Prior to Mary Bradbury's conviction, Pike wrote a remarkable letter to Jonathan Corwin, one of the trial judges, in which he composed a tightly reasoned attack upon the use of spectral evidence and the testimony of the "afflicted girls" in general. While Pike, like all Puritans, believed witches and witchcraft existed and were the work of Satan, he was questioning the current methods of the court in determining credibility and guilt.
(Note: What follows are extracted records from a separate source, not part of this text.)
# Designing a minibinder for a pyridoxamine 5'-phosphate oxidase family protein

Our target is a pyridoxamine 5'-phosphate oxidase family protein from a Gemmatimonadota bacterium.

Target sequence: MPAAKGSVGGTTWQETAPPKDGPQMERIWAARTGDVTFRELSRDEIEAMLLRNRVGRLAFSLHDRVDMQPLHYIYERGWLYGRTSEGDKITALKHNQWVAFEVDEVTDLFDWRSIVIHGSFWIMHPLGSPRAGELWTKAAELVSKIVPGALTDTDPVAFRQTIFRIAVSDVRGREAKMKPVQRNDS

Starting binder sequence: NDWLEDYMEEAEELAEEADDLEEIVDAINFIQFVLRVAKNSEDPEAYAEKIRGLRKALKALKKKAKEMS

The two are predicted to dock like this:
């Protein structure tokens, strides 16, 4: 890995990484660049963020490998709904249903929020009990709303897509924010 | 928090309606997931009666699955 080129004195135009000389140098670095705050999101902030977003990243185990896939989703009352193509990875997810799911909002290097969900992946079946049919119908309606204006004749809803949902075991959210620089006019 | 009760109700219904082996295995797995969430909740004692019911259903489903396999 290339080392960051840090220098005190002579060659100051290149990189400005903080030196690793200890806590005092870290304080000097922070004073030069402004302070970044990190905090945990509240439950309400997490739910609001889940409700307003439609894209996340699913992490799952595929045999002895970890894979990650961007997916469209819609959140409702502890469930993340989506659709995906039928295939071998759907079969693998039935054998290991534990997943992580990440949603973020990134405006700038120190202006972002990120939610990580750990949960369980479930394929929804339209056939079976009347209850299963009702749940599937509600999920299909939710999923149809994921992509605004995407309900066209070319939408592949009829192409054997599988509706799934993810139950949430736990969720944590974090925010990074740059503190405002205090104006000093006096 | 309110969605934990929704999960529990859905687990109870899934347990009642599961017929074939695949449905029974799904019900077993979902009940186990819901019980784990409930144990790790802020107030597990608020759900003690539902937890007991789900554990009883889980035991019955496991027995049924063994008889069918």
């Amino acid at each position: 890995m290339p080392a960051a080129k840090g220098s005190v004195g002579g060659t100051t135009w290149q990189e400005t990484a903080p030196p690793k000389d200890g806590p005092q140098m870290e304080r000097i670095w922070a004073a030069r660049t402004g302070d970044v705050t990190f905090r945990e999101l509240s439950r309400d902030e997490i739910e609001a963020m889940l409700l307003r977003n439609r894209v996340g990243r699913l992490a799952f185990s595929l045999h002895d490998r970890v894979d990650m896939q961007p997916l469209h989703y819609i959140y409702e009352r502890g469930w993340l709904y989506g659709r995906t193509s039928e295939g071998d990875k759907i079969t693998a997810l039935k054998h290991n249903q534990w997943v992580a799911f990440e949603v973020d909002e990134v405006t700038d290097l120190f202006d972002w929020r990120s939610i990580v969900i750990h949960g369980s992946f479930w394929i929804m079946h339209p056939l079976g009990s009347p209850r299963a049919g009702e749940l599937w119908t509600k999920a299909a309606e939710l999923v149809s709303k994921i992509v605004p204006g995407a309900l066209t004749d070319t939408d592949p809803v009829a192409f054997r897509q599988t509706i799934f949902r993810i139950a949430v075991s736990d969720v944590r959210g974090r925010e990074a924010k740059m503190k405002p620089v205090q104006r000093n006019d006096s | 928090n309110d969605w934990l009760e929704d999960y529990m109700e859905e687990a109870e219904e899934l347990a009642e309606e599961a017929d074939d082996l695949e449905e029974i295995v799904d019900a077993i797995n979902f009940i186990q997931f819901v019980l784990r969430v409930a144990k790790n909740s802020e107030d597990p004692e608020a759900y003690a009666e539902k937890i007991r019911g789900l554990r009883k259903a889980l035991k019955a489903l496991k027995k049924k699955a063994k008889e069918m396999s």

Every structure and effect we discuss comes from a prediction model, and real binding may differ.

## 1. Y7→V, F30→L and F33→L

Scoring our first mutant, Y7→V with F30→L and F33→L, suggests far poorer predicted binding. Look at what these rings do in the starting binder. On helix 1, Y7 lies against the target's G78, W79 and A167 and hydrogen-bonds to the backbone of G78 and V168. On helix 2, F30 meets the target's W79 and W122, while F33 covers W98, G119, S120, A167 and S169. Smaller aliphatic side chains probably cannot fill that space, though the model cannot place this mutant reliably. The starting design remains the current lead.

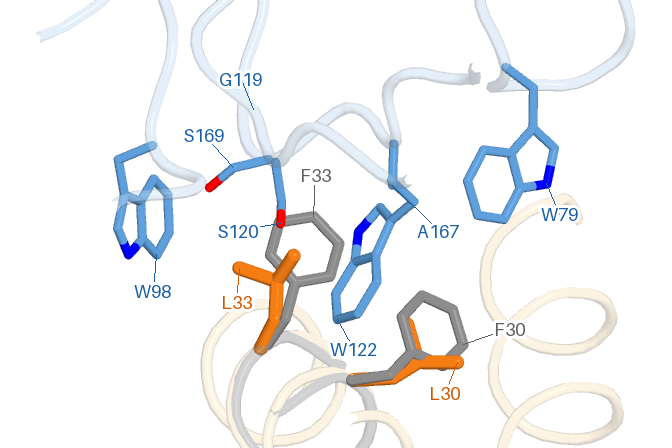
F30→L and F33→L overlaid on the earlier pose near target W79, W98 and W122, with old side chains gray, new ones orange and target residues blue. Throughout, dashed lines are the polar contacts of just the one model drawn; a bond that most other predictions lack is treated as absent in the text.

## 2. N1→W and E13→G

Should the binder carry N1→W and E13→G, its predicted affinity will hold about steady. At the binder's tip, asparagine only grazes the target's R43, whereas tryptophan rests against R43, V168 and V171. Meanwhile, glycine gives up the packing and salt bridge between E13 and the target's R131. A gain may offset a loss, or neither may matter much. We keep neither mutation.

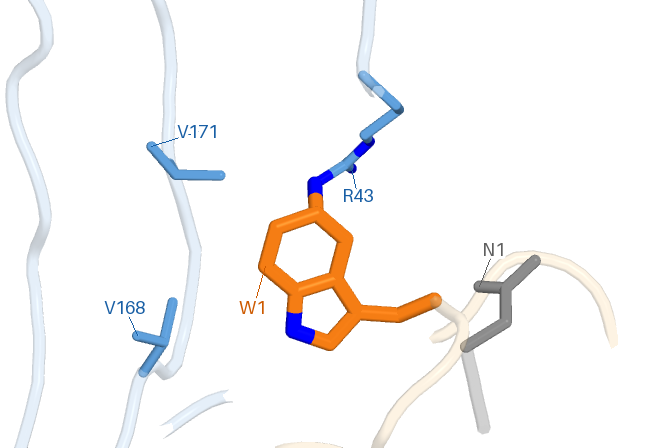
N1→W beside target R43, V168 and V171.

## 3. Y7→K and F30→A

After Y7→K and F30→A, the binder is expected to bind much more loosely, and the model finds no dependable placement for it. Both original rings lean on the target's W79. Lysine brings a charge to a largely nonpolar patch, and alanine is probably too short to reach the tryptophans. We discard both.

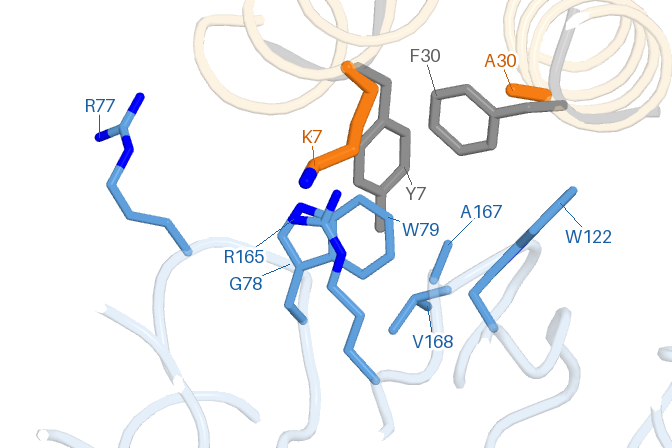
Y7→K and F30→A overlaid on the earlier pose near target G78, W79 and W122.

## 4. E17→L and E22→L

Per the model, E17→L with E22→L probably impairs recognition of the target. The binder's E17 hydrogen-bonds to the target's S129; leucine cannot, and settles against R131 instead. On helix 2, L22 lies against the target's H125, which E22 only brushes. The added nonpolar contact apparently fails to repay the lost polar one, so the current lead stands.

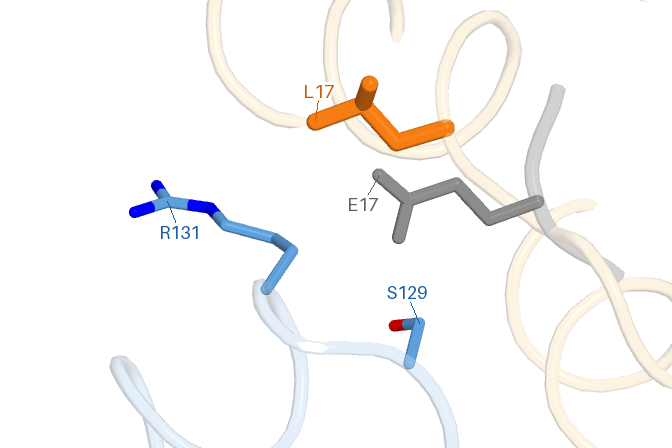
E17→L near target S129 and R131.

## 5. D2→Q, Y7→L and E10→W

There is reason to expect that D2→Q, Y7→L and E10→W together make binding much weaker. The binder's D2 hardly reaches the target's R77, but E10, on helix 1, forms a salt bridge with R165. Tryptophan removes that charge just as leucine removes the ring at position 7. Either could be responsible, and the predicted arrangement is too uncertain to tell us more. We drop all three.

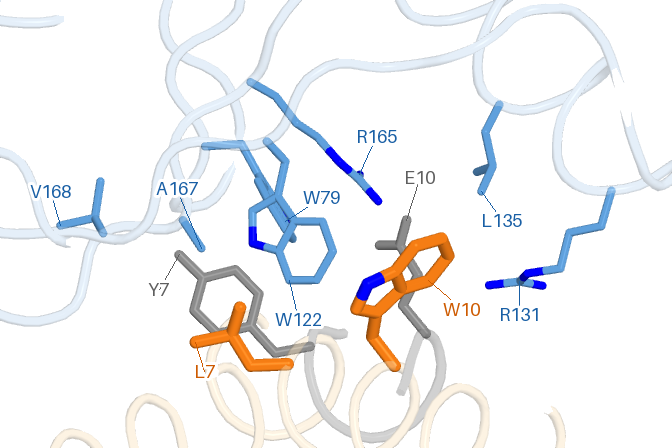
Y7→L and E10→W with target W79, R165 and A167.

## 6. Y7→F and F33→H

In his letter of 9 August, Pike makes several points:
- Citing 1st Samuel xxviii 13, 14: Any person, virtuous or not, may be in truth a witch.
- A poor reputation does not suggest or substantiate guilt (as with Sarah Good).
- Satan is capable of presenting anyone's spectre to a tormented person (not only a witch's spectre).
- How can it be known if Satan acts with or without the permission of any specific (accused) person.
- It is completely contrary to a witch's well-being for them to practice witchcraft within a courtroom.
- It is likewise contrary for witches to accuse others of witchcraft (as was the case), as "they are all part of Satan's kingdom, which would fall, if divided against itself".

It is not known just how Pike's letter was received, since there is no written response, but with it he became one of the first of several prominent men to question the handling of the witchcraft crisis. Within a few weeks, Thomas Brattle and Samuel Willard of Boston wrote their own manuscripts, using some of the same arguments Pike had made. By October 1692, the activity of the courts was greatly diminished, the executions had ended, and the witchcraft crisis was effectively over.